### Task
Copy out each line of the data that holds the string "them".

### Given entries
————————

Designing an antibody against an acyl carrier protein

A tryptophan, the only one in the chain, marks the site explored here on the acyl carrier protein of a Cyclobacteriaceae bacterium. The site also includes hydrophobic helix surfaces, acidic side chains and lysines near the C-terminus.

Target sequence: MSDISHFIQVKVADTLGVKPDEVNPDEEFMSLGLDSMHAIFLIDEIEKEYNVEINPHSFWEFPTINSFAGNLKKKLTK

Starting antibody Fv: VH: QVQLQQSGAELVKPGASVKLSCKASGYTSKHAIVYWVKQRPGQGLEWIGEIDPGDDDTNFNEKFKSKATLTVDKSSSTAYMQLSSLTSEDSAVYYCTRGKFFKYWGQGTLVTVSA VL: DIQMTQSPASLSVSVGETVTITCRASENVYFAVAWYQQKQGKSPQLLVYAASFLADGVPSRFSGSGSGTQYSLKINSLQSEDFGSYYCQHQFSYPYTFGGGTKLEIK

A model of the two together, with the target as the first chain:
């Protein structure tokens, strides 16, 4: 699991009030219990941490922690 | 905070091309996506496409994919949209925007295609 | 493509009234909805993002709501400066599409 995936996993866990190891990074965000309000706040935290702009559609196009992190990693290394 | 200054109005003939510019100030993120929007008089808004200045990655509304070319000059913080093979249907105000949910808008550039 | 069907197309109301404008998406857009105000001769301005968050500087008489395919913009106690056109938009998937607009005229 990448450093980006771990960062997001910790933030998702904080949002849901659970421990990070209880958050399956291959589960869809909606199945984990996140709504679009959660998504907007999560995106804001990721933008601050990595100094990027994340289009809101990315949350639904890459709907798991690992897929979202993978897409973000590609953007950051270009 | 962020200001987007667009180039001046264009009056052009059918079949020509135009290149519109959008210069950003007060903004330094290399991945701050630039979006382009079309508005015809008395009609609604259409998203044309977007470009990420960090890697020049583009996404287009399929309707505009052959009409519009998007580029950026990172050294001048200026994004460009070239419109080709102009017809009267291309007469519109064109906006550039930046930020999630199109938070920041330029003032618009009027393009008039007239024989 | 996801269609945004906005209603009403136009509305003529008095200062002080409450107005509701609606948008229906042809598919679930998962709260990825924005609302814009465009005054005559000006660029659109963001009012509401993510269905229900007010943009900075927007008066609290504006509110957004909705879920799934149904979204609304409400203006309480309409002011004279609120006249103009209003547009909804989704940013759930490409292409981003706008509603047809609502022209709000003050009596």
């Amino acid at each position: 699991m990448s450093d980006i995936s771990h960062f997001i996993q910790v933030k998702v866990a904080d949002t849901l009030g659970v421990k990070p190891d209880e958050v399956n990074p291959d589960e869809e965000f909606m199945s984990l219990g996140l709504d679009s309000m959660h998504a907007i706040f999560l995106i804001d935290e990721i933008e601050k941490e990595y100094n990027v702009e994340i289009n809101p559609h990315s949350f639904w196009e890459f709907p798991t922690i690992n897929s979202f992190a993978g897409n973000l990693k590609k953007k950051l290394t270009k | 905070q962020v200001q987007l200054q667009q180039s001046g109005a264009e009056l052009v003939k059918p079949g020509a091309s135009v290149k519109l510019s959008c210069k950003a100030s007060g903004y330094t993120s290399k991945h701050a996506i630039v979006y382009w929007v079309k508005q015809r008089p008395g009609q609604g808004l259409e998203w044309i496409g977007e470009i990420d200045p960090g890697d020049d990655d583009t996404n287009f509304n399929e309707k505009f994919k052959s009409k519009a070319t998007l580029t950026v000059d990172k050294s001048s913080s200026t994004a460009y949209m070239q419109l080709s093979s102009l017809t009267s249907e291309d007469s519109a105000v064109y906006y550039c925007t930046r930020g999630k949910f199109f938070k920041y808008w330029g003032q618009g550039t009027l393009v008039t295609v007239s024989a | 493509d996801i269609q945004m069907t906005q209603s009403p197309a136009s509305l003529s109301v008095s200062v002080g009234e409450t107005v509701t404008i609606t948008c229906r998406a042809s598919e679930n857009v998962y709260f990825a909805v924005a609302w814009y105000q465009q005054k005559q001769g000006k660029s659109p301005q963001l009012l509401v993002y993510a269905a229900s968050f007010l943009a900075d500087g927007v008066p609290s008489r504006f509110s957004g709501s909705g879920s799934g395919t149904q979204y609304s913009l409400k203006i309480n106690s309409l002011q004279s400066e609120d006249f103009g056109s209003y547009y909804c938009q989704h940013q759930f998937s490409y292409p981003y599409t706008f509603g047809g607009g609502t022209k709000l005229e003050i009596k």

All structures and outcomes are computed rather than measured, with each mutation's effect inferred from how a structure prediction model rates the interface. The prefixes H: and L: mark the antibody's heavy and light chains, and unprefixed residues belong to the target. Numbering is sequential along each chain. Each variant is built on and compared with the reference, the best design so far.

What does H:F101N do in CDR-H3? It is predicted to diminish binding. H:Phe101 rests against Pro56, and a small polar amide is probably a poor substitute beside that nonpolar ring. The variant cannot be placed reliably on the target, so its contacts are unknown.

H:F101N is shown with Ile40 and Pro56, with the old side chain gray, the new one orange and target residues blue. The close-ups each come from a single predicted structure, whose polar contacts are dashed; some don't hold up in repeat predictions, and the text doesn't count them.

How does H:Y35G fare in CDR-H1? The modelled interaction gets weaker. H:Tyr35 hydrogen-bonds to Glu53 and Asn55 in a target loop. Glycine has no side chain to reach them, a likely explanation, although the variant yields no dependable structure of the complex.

————————

### Output for this task
H:F101N is shown with Ile40 and Pro56, with the old side chain gray, the new one orange and target residues blue. The close-ups each come from a single predicted structure, whose polar contacts are dashed; some don't hold up in repeat predictions, and the text doesn't count them.
How does H:Y35G fare in CDR-H1? The modelled interaction gets weaker. H:Tyr35 hydrogen-bonds to Glu53 and Asn55 in a target loop. Glycine has no side chain to reach them, a likely explanation, although the variant yields no dependable structure of the complex.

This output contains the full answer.